There are two types of vegetables, starchy and non starchy. Starchy vegetables contain more starch. Starch is a type of carbohydrate that your body breaks down into glucose. Starchy vegetables are much higher in starch than non-starchy vegetables. Starchy vegetables generally, although not always, tend to grow below ground, while non-starchy vegetables grow below ground. Some types of non-starchy vegetables are corn, potatoes, peas, beets, and some types of squash.

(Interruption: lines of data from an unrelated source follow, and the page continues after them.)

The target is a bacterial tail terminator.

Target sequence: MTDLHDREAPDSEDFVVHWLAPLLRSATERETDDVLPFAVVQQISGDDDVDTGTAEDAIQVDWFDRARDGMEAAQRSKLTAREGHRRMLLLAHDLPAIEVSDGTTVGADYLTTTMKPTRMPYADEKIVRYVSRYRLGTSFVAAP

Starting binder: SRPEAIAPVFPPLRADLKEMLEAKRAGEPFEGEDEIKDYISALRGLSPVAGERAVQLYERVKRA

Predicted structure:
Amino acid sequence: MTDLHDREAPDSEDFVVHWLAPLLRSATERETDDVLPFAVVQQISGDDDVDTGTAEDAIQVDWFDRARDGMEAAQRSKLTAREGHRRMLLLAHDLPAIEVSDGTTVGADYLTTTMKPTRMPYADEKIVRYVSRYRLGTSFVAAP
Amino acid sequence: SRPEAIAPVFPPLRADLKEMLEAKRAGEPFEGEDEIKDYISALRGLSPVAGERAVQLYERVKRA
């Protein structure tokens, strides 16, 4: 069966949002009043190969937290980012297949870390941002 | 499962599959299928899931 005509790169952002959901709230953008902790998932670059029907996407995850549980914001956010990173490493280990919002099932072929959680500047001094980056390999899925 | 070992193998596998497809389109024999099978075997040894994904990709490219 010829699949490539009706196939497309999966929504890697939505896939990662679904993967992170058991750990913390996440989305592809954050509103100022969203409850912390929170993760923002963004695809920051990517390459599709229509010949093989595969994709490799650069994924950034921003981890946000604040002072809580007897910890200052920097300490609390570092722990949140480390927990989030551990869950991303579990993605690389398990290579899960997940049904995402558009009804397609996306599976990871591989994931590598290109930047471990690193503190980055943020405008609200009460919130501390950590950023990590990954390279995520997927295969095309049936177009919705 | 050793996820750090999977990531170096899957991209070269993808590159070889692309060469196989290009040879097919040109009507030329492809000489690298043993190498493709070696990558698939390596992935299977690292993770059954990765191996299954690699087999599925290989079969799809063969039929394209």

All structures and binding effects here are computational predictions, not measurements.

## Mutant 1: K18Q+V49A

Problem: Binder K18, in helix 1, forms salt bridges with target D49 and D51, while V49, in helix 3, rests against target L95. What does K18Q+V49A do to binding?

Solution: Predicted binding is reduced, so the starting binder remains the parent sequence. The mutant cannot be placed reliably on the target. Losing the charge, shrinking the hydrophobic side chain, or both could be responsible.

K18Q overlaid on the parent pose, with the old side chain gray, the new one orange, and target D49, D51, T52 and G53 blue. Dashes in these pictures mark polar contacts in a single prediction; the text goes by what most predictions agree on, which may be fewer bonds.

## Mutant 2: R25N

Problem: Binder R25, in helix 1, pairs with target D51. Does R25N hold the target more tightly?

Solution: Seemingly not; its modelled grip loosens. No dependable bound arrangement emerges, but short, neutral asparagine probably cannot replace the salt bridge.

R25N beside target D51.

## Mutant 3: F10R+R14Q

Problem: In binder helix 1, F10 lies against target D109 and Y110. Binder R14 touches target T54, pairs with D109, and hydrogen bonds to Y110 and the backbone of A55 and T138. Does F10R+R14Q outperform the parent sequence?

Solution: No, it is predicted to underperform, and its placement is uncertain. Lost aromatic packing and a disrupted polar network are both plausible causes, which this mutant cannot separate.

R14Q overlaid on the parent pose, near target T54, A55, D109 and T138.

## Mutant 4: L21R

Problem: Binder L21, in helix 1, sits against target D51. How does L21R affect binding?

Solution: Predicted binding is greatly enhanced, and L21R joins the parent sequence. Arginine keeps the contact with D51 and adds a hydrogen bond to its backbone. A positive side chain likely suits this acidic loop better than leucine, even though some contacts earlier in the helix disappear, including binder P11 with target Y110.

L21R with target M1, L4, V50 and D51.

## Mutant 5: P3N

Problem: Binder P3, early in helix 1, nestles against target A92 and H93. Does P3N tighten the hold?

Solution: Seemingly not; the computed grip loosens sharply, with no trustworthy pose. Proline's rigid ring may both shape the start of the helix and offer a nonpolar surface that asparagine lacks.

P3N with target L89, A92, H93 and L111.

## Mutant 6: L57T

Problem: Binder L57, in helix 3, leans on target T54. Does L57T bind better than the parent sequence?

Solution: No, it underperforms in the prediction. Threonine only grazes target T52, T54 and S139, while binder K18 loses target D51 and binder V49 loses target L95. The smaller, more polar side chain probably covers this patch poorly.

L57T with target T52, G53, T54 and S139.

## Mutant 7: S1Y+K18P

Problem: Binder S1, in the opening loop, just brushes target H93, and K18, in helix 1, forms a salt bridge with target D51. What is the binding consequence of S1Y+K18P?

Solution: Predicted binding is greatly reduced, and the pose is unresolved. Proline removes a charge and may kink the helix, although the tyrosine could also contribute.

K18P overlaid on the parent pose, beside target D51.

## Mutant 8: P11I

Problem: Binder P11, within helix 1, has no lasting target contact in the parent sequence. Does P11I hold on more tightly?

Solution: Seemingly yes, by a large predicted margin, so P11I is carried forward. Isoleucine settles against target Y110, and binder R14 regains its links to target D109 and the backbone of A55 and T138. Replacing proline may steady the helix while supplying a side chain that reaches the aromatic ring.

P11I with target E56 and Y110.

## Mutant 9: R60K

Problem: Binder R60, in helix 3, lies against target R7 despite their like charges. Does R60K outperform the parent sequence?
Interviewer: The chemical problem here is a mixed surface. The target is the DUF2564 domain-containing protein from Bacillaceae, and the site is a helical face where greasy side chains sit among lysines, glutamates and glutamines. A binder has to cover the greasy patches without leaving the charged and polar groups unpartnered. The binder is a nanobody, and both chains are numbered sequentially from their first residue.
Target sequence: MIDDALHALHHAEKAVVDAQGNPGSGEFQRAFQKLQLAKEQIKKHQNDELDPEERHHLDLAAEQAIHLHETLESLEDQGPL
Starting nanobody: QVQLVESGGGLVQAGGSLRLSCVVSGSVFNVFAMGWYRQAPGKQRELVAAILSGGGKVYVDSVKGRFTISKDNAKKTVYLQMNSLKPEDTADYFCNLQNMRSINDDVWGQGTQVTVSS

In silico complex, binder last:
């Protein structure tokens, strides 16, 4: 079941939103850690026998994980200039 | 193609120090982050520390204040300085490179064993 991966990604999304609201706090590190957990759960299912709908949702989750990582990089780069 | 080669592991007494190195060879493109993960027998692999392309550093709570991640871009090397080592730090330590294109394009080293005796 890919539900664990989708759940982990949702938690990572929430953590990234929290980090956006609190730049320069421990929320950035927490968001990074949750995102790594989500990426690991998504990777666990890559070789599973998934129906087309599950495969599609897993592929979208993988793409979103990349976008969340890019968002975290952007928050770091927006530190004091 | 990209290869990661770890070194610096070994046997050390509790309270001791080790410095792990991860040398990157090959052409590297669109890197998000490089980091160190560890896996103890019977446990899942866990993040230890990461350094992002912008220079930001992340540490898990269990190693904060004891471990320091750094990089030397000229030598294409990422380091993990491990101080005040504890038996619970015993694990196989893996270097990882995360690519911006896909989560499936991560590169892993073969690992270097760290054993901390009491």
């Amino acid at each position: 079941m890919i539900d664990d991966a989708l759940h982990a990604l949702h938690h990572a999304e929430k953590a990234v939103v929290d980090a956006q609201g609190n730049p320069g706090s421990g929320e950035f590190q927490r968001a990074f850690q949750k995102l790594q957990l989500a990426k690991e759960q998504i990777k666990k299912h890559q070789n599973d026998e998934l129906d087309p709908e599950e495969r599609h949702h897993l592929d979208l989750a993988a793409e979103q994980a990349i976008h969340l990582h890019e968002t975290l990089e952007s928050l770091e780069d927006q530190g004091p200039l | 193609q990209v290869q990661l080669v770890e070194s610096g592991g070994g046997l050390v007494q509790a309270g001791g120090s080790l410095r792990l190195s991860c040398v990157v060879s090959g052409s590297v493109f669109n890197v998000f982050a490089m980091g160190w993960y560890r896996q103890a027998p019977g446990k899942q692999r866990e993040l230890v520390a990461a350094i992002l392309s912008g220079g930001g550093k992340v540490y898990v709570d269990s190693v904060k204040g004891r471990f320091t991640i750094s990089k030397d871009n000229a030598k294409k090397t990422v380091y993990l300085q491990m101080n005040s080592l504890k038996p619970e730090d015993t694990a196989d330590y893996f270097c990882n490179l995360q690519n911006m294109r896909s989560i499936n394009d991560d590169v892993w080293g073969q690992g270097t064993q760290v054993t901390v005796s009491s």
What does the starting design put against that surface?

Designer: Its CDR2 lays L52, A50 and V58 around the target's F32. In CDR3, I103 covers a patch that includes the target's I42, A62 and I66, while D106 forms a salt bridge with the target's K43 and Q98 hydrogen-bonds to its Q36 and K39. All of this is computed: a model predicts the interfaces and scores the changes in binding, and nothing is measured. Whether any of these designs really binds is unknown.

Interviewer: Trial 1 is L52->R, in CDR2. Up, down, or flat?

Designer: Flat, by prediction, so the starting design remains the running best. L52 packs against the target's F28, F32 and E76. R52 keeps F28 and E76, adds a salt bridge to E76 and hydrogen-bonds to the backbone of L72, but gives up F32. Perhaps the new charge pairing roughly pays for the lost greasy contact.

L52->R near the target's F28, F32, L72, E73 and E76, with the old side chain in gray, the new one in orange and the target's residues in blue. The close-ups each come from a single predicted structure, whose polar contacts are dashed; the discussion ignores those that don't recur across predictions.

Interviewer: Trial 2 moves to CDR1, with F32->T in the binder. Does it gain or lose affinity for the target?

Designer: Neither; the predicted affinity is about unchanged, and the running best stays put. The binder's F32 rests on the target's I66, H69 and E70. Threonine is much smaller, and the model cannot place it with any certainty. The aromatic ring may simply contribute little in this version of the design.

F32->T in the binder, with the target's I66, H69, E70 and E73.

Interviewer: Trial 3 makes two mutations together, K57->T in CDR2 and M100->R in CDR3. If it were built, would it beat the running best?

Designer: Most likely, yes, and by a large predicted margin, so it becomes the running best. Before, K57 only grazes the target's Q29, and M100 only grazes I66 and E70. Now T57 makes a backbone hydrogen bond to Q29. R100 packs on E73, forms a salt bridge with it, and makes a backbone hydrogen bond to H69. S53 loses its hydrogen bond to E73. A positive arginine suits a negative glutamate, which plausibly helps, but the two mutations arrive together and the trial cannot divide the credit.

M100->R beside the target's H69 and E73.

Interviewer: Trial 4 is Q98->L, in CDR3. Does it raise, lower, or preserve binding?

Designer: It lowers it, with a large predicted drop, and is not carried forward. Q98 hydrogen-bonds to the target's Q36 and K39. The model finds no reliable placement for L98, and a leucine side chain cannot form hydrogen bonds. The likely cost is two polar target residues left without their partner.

Non-starchy vegetables are great if you’re trying to keep your carb count down, as many of them contain next to no carbs. Some non-starchy vegetables are: black olives, purple cabbage, arugula, asparagus, brussel sprouts, celery, cabbage, red peppers, tomatoes, and lettuce. Lettuce, for example, is probably the lowest, or one of the lowest carb vegetables. It contains only about 1 gram of carbs for a shredded cup. Many of the other vegetables, even some non-starchy ones, do contain at least a few carbs, but it’s quite low. A medium tomato for example, contains about 5 grams of carbs. Vegetables are just really healthy for you anyway. If you would like to read, what else to eat instead of bread, here is an article I wrote on the subject.

Avocado

I believe that avocado is in a category all it’s own. I eat a ton of avocados when I’m trying to do a low carb diet. It is important to keep in mind however, that they are low carb, not low calorie. A smallish avocado contains about 160 calories, and one on the medium side can have up to 220 or 240 calories. They are delicious however. They are great sources of healthy fat. I love to slice up an avocado, and have it with a little bit of sea salt, fresh pepper, and red pepper flakes. My mom showed me that. Avocados do contain about 13 grams of carbs though for a medium one, so they are low carb, not no carb. You may not want to eat too many if you’re doing very low carb, like Keto.

Nuts and Seeds

Nuts and seeds are a great snack if you’re trying to do low carb. You can reach for them instead of things like chips. I personally love macadamia nuts, although they’re quite expensive. After that, my favorites are probably walnuts. Mixed nuts are great too, for a little bit of nice variety. And you can get all sorts of great flavors of nuts, like habanero BBQ or rosemary. Again though, like avocados, they are low carb, not no-carb. A cup of ground walnuts contains about 11 grams of carbs.

Low Carb Alternatives

If you’re trying to reduce your carb intake, but cannot stand the thought of completely giving up carby things, there are all sorts of products out there that are low carb versions of familiar high carb things. One thing that is quite interesting, is cloud bread. Apparently this is a viral trend on Tik Tok right now. It’s low carb, low calorie, keto, and gluten free. It can be made with only eggs, a little cream cheese or cottage cheese, and cream of tar tar. Here is a popular recipe for it. You don’t necessarily have to make things either, you can find lots of low carb alternatives at the grocery store. Tortillas are a big thing that comes to mind. There are all sorts of types of low carb tortillas, made with things like spinach, out there.